Este ano, a Organização Internacional do Trabalho (OIT) assinala a data com um estudo de caraterísticas genéricas (abrangente) titulado "Towards pay equity: a comprehensive response to the gender pay gap". Para a OIT, "a segurança e saúde no trabalho são princípio e direito fundamental no trabalho", seguindo o que inscreve a Declaração Universal dos Direitos Humanos. Este estudo diz-nos que, para trabalho igual, as mulheres recebem menos 20% que os homens, e denuncia barreiras com que as mulheres se deparam "no acesso à saúde e a rendimentos". São mais atingidas as que têm filhos, as que pertencem a agregados familiares de baixos rendimentos, as que estão na economia informal. "Em países de rendimentos elevados", também são atingidas as que ocupam "cargos de gestão e liderança".

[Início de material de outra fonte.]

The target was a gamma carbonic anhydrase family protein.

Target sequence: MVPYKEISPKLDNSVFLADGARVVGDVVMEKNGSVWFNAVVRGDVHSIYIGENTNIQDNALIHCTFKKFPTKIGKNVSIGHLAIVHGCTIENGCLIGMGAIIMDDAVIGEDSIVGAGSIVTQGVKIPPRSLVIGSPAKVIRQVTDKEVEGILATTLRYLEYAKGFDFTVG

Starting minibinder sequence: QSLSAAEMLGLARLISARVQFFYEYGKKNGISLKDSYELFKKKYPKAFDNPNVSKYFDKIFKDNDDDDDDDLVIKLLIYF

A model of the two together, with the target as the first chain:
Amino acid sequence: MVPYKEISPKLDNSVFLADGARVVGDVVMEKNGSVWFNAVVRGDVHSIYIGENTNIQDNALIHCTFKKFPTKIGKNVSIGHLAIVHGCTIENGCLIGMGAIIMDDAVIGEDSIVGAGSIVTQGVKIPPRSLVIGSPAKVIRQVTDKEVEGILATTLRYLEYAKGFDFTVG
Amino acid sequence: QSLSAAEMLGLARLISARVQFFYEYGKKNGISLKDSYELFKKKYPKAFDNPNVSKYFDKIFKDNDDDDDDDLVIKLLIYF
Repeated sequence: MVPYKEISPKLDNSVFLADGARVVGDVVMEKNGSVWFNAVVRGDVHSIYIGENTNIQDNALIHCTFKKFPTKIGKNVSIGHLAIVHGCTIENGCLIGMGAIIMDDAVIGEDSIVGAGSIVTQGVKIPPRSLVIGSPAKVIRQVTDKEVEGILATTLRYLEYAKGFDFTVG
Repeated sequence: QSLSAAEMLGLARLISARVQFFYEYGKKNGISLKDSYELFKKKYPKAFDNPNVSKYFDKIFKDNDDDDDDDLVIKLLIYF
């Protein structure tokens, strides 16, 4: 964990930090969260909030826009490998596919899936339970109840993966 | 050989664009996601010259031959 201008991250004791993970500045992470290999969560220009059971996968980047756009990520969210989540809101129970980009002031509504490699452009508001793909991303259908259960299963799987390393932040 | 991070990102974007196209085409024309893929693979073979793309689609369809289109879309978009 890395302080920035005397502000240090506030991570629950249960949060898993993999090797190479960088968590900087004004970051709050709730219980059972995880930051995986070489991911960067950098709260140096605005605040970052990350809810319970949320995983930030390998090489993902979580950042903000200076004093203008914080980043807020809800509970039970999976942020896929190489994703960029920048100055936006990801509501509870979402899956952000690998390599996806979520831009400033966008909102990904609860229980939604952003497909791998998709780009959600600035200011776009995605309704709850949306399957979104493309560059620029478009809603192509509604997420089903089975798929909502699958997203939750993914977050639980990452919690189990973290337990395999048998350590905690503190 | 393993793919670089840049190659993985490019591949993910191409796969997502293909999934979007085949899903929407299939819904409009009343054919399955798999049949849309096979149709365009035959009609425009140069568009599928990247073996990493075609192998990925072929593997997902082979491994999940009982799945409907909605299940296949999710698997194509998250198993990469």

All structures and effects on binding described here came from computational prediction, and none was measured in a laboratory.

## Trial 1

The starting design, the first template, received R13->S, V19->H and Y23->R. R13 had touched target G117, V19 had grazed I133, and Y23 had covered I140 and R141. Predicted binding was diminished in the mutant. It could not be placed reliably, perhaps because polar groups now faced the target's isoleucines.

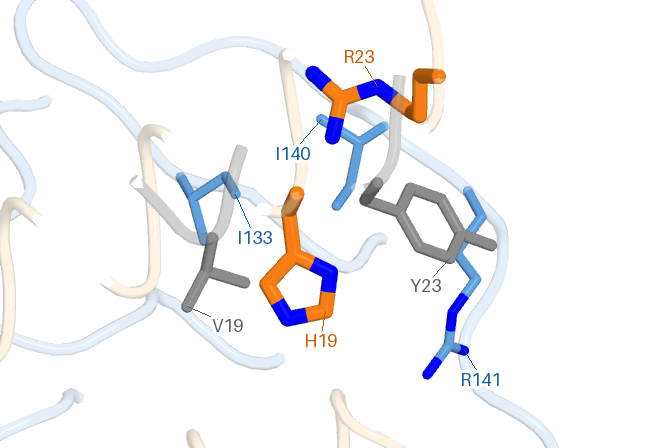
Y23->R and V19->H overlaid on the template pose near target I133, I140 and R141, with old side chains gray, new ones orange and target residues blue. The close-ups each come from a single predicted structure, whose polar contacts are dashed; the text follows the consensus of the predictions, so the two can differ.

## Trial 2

Num outro estudo disponibilizado ontem pelo CoLABOR observa-se que, no nosso país, persistem outras "desigualdades significativas na qualidade do emprego. As mulheres apresentam níveis mais elevados de subemprego e de sobrequalificação", problema que pode estar a agravar-se face às limitações do perfil de especialização da economia e à desvalorização de salários e carreiras na Administração Pública. Além disso, observa-se que as desigualdades de género "mantêm uma natureza estrutural e sistémica, refletindo assimetrias sociais muito mais amplas".
Aquele estudo da OIT confirma que o progresso alcançado nas últimas décadas foi muito lento à escala global e que a utilização crescente de novos instrumentos de trabalho e de novas formas da sua organização e prestação vindos da digitalização, da robotização e da inteligência artificial, estão a ampliar a exploração da maioria dos trabalhadores, quando podiam dar origem a trabalho menos penoso, mais criativo e muito mais bem remunerado. Na economia das plataformas, os algoritmos utilizados no recrutamento e organização dos trabalhadores estão a promover baixas remunerações e precariedades e a introduzir fundamentos e mecanismos que discriminam mais as mulheres.
Mais uma vez a OIT nos alerta para o facto de os baixos salários, a precariedade e a informalidade económica afetarem negativamente as finanças públicas e, muito em particular, os sistemas de proteção social, ampliando a pobreza. O neoliberalismo económico faz orelhas moucas.
Este Dia Internacional da Mulher desafia-nos, pois, ao combate ao pacote laboral do Governo, a indignarmo-nos com os atropelos ao SNS, designadamente na área da obstetrícia, a denunciar as maldades das políticas migratórias da extrema-direita, credibilizadas pelo Governo.